The prospective buyer, Frank Szczerba, owner of Szczerba Excavating Inc., said he intends to convert the ballroom into an industrial park for businesses, But the fire department can lease the fire hall portion of the structure “for as long as they are in operation.”
“We intend to be here. We've been here for 106 years,” Sanner said.
The West Newton Fire Department, which has 18 to 20 members, has discussed signing a five-year lease with the new owner, at very favorable terms, Sanner said.
“It was dirt cheap,” Sanner said of the offer.
Szczerba declined to reveal the tentative sale price. “We're looking at it as an investment property,” he said.
Frank Wagner, fire company president, said he believes the department made the right decision.
“I think we got a good deal. We were in a bind and we wanted to get the bank off our backs,” he said.
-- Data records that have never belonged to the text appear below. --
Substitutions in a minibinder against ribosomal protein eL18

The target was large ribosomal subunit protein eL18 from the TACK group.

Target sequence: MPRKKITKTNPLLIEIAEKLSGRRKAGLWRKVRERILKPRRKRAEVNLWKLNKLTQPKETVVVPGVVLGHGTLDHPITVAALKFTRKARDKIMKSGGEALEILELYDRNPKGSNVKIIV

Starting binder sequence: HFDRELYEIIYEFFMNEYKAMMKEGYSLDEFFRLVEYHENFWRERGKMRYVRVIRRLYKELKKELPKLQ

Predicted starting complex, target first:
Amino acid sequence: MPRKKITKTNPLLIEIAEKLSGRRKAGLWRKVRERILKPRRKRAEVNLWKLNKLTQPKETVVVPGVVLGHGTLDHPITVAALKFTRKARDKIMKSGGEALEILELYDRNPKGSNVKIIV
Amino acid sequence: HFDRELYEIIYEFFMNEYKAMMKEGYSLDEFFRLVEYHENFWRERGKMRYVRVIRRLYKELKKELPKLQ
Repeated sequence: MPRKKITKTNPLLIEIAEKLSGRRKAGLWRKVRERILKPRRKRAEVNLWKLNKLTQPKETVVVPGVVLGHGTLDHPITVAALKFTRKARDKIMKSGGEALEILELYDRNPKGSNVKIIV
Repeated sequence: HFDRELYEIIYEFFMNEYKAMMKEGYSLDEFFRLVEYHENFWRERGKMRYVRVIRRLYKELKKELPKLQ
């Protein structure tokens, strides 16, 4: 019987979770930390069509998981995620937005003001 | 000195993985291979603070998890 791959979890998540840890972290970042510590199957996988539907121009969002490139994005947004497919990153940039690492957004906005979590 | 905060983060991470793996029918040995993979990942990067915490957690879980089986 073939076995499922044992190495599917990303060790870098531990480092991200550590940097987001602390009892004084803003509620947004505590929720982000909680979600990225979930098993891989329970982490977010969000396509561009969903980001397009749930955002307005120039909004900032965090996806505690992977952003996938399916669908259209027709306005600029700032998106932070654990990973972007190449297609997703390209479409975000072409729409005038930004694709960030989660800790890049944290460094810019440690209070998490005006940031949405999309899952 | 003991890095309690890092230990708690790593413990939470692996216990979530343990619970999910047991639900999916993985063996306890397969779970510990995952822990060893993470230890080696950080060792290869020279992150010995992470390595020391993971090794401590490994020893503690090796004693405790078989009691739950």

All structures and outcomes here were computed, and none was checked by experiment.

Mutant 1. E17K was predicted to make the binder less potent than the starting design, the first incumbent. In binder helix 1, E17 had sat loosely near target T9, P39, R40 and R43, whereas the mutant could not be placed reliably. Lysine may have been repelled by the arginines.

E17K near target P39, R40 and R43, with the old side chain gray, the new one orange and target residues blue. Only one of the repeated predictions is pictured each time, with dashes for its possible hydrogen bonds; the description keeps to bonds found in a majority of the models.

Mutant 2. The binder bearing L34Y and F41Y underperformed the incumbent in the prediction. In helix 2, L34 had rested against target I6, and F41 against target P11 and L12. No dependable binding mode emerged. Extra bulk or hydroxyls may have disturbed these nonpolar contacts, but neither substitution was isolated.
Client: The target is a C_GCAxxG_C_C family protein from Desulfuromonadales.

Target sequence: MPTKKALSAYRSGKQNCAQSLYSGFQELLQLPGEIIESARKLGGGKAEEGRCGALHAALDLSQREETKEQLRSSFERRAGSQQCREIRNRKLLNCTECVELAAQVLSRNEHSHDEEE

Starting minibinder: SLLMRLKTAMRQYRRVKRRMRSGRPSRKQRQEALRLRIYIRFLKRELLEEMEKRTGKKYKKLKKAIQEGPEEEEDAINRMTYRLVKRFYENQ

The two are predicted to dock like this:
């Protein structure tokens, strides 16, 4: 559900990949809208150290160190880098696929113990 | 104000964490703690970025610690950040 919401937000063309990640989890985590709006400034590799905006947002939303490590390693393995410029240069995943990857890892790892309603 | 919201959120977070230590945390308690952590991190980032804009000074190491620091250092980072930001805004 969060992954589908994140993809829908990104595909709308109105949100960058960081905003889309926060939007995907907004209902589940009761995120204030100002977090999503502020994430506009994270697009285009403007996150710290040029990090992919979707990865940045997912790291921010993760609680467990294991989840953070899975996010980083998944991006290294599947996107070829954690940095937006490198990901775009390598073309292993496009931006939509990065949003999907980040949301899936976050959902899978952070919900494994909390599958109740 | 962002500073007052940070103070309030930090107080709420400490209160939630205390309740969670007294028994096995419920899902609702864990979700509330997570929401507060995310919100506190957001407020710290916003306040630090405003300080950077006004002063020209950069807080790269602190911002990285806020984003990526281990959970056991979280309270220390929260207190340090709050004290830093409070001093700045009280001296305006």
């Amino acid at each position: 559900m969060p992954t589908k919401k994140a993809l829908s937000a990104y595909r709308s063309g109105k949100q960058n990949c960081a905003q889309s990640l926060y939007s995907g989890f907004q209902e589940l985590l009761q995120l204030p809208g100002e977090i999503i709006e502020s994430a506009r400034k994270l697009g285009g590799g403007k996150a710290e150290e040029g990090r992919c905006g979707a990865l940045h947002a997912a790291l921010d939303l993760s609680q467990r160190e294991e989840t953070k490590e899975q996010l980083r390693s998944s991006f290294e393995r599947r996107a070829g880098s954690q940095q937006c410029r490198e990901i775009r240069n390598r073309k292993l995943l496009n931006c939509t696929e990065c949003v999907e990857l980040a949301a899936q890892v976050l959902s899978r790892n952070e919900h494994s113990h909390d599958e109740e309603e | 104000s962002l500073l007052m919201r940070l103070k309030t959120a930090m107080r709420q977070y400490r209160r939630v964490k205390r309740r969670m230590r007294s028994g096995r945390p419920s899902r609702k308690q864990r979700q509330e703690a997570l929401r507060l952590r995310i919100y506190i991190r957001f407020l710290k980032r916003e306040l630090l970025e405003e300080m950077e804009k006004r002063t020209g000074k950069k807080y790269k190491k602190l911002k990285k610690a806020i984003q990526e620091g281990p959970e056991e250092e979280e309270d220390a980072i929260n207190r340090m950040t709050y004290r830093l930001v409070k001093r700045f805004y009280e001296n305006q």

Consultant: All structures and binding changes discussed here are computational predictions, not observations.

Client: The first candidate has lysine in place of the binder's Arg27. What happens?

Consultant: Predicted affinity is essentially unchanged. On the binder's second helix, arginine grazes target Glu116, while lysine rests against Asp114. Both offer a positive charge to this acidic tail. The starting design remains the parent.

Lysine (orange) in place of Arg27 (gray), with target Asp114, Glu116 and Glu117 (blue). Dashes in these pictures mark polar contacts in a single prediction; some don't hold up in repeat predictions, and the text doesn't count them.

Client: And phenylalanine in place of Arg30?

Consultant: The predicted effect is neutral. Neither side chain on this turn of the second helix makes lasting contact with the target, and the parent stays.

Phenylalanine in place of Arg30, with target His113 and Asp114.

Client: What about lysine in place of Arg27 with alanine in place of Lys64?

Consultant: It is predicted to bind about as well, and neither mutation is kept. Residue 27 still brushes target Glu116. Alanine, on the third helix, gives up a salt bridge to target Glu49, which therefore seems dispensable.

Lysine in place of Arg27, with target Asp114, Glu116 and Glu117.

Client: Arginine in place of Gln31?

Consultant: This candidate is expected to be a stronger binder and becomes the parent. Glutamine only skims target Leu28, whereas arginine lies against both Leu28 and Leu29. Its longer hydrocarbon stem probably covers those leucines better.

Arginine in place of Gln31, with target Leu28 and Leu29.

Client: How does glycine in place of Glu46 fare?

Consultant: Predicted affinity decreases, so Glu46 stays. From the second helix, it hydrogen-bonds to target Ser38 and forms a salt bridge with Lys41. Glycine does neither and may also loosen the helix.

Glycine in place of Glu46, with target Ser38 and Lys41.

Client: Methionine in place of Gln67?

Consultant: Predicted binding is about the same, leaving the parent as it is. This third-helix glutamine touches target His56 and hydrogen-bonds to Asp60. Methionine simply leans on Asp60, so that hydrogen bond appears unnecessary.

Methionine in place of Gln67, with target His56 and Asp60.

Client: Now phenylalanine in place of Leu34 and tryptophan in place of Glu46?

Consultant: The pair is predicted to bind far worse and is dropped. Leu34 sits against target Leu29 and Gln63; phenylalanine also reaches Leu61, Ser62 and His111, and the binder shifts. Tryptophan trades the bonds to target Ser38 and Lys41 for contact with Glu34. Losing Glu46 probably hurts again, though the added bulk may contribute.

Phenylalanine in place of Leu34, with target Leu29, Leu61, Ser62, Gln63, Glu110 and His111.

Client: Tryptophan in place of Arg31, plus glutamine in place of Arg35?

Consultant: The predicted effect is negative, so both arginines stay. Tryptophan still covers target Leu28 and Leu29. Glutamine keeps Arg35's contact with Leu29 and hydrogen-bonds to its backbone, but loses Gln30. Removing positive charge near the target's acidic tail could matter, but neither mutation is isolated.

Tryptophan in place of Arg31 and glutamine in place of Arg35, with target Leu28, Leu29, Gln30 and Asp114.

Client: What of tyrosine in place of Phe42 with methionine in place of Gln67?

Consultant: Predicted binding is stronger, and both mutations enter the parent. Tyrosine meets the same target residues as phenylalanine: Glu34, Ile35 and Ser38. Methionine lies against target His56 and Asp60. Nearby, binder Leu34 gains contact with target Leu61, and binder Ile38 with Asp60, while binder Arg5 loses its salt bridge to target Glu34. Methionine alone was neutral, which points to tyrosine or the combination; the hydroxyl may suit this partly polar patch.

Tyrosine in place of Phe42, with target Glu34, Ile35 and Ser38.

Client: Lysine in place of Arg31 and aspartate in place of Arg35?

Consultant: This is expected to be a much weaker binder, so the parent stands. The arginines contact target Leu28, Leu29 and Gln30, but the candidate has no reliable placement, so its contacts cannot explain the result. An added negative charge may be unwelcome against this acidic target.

The fire department bought the property, which included the metal building that houses the Youghiogheny Ballroom and fire hall, in July 1996 from Harry J. Knopp and P. Ben Stork for $127,398, according to documents in the Westmoreland County Recorder of Deeds.
Neither Wagner nor Sanner would discuss details of the fire company's finances.
Although the ballroom will be closed, Szczerba said he will honor arrangements for events booked there for the remainder of the year. Szczerba said he does not expect to begin work to convert the ballroom into an industrial site until January.
Both Sanner and Szczerba said it has been difficult to attract enough wedding receptions, showers, parties and fundraisers to make the ballroom operation profitable, or at least to break even.
“It used to be in the summer months; we were booked every weekend. It's become harder and harder” to attract events because of the competition, Sanner said.
Bingo and other fundraisers require work by the volunteer firefighters, who already are devoting their spare time to the fire department, Sanner said.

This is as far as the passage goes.